=== What the task asks ===
Report each line below that carries the word "nanobody".

######

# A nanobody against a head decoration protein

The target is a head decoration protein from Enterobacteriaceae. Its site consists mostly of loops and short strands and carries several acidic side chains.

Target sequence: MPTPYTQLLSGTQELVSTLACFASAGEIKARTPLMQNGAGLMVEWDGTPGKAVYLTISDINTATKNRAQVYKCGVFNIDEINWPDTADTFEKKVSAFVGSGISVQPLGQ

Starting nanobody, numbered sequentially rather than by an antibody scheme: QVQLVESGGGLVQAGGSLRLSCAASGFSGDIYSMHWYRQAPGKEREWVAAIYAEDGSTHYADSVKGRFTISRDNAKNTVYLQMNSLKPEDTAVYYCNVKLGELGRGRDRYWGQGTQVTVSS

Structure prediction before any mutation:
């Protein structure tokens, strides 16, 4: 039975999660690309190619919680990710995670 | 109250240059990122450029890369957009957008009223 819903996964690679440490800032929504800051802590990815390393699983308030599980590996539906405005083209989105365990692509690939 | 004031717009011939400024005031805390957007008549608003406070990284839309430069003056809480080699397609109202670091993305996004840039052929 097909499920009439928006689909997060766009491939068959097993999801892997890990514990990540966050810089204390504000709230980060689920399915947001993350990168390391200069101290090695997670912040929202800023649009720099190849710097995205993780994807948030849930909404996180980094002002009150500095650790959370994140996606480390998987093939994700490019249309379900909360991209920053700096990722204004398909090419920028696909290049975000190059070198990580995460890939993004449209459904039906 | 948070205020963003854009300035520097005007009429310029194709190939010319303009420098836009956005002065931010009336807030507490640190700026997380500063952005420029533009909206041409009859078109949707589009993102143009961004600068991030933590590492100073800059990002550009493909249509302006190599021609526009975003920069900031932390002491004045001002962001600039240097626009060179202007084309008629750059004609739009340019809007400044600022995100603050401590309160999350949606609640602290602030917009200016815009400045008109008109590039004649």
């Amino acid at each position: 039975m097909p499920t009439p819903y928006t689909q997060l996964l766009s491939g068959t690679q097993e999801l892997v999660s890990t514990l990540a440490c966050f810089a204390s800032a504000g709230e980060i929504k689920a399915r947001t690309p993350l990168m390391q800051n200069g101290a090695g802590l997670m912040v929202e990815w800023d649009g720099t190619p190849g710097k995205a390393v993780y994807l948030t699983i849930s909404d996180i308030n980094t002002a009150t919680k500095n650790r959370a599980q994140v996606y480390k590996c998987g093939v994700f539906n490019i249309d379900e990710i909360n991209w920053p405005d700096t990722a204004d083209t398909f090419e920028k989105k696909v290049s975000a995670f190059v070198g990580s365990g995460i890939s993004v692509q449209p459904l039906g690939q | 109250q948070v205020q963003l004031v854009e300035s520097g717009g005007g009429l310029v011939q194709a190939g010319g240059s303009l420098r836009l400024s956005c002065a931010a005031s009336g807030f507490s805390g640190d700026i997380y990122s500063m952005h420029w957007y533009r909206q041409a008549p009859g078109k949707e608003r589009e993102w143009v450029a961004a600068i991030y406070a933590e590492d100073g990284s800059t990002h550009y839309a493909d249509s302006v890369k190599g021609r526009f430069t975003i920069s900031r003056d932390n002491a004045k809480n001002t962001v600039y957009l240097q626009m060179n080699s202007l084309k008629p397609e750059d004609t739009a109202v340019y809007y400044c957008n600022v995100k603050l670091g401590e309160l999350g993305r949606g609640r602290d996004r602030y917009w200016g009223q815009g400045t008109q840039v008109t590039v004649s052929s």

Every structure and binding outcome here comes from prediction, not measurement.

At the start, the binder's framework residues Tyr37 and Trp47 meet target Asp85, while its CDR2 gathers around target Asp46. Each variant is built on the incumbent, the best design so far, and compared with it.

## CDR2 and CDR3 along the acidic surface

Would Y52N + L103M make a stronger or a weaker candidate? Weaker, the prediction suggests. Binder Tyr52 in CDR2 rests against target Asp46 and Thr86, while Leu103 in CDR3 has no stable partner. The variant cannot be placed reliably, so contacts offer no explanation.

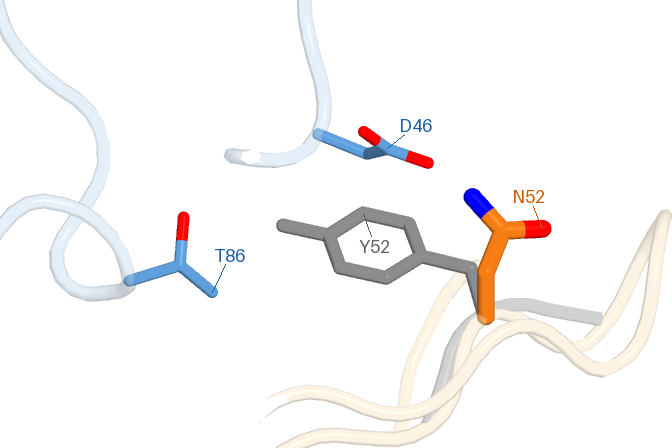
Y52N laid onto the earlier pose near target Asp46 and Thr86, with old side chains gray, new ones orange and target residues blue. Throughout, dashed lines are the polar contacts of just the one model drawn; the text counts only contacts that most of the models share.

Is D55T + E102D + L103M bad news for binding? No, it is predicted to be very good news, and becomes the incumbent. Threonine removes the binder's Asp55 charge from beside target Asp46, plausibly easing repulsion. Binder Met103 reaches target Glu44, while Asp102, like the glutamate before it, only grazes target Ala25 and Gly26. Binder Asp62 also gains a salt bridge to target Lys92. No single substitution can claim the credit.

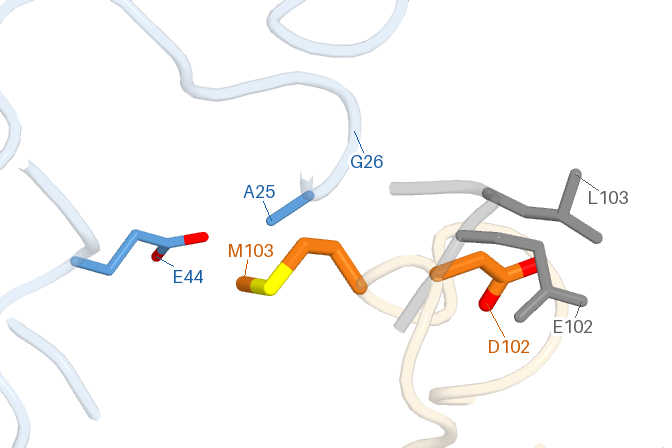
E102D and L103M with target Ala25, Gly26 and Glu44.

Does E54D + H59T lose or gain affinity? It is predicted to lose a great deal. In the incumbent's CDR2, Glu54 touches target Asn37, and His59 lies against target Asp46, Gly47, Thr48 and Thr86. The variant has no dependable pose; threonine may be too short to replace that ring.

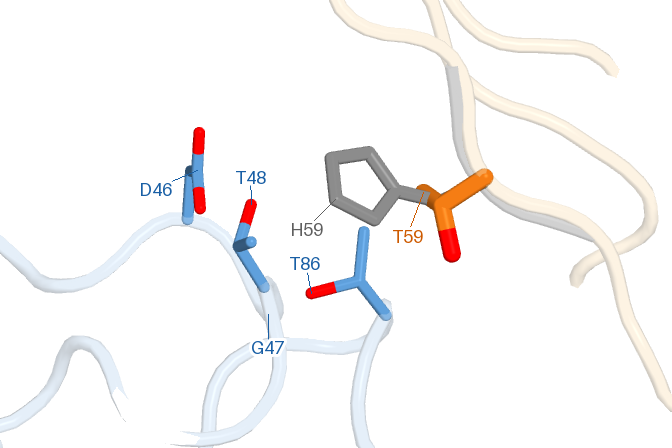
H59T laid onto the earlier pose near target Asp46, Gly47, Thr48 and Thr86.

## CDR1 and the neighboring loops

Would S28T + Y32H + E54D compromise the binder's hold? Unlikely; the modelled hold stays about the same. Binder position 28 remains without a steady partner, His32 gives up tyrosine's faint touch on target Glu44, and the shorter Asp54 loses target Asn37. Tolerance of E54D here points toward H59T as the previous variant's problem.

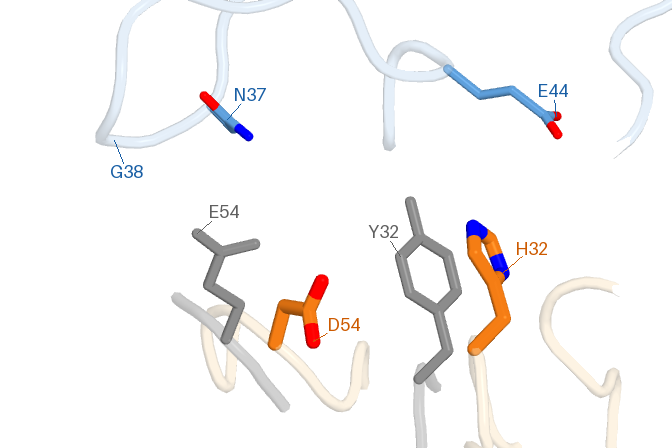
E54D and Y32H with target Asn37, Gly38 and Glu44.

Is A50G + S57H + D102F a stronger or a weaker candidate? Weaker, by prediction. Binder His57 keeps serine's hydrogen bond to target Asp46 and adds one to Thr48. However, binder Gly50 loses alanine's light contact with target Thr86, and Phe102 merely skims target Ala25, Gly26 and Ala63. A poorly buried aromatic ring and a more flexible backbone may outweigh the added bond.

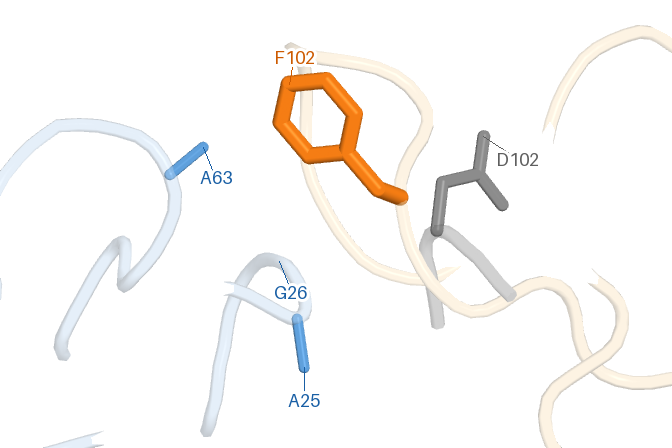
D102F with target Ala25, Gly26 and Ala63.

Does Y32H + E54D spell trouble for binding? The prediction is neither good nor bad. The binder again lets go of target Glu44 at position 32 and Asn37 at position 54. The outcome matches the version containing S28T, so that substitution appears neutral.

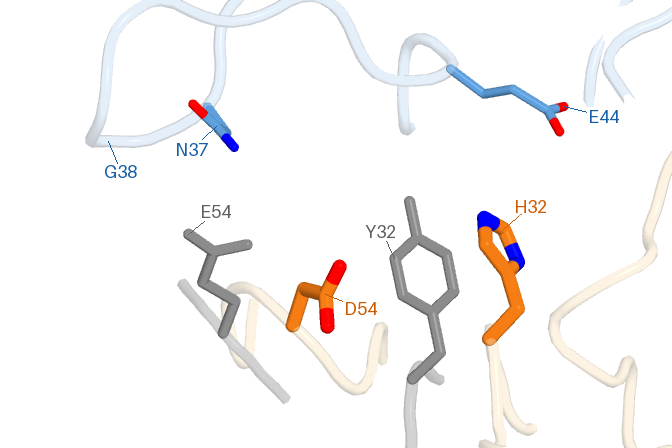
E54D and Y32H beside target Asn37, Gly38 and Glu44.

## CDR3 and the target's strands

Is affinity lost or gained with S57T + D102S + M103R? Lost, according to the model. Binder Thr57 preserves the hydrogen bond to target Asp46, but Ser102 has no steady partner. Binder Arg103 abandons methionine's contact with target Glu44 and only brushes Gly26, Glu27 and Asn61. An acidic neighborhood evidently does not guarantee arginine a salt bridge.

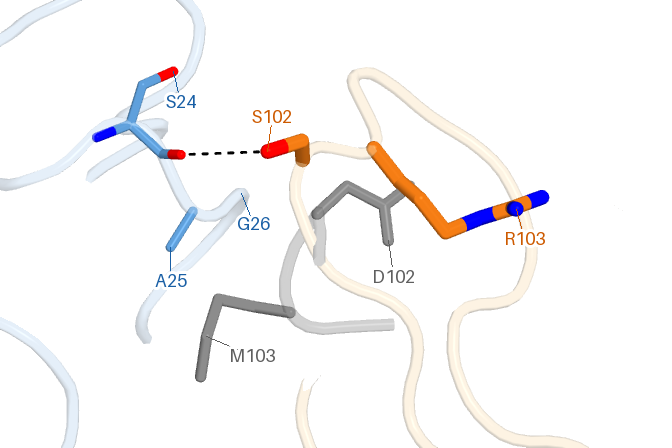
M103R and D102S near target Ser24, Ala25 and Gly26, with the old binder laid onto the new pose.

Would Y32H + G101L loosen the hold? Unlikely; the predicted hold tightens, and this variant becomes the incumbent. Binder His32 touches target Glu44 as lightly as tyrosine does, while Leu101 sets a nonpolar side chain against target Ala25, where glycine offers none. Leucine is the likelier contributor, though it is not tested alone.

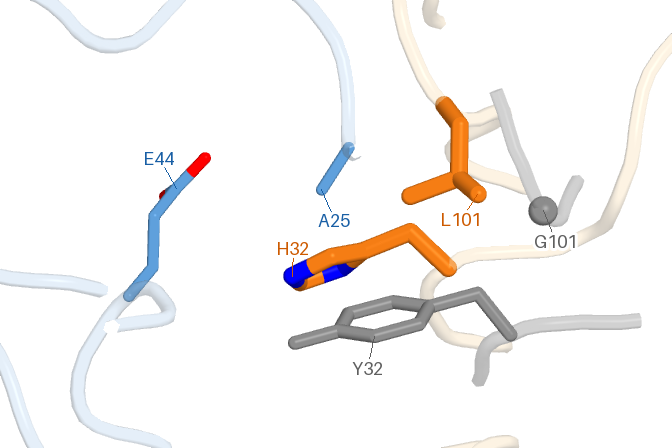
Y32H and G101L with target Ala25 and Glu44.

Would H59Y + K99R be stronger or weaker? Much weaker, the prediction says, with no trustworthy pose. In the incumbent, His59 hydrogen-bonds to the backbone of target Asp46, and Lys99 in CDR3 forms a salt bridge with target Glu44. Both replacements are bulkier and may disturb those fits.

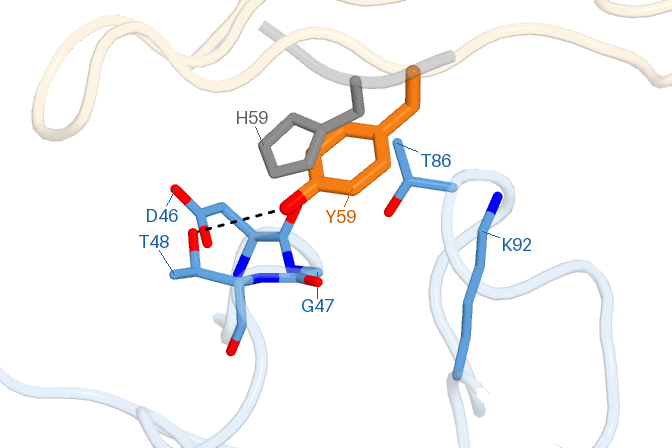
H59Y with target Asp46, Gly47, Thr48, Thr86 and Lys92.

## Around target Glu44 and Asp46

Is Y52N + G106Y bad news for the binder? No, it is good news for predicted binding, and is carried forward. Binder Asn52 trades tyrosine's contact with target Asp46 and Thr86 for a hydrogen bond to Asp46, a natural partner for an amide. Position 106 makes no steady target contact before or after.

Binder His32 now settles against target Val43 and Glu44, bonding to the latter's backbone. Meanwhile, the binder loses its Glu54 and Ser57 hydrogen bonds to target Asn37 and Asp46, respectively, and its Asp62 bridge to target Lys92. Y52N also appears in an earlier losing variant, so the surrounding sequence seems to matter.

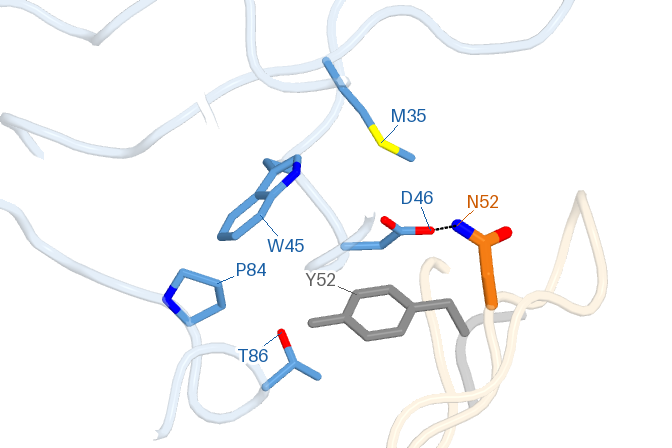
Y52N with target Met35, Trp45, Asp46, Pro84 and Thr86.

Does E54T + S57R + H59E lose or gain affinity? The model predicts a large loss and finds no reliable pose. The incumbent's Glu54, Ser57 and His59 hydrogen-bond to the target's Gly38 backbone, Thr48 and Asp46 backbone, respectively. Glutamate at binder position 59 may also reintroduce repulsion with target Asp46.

######

=== Output of the exercise ===
# A nanobody against a head decoration protein
Starting nanobody, numbered sequentially rather than by an antibody scheme: QVQLVESGGGLVQAGGSLRLSCAASGFSGDIYSMHWYRQAPGKEREWVAAIYAEDGSTHYADSVKGRFTISRDNAKNTVYLQMNSLKPEDTAVYYCNVKLGELGRGRDRYWGQGTQVTVSS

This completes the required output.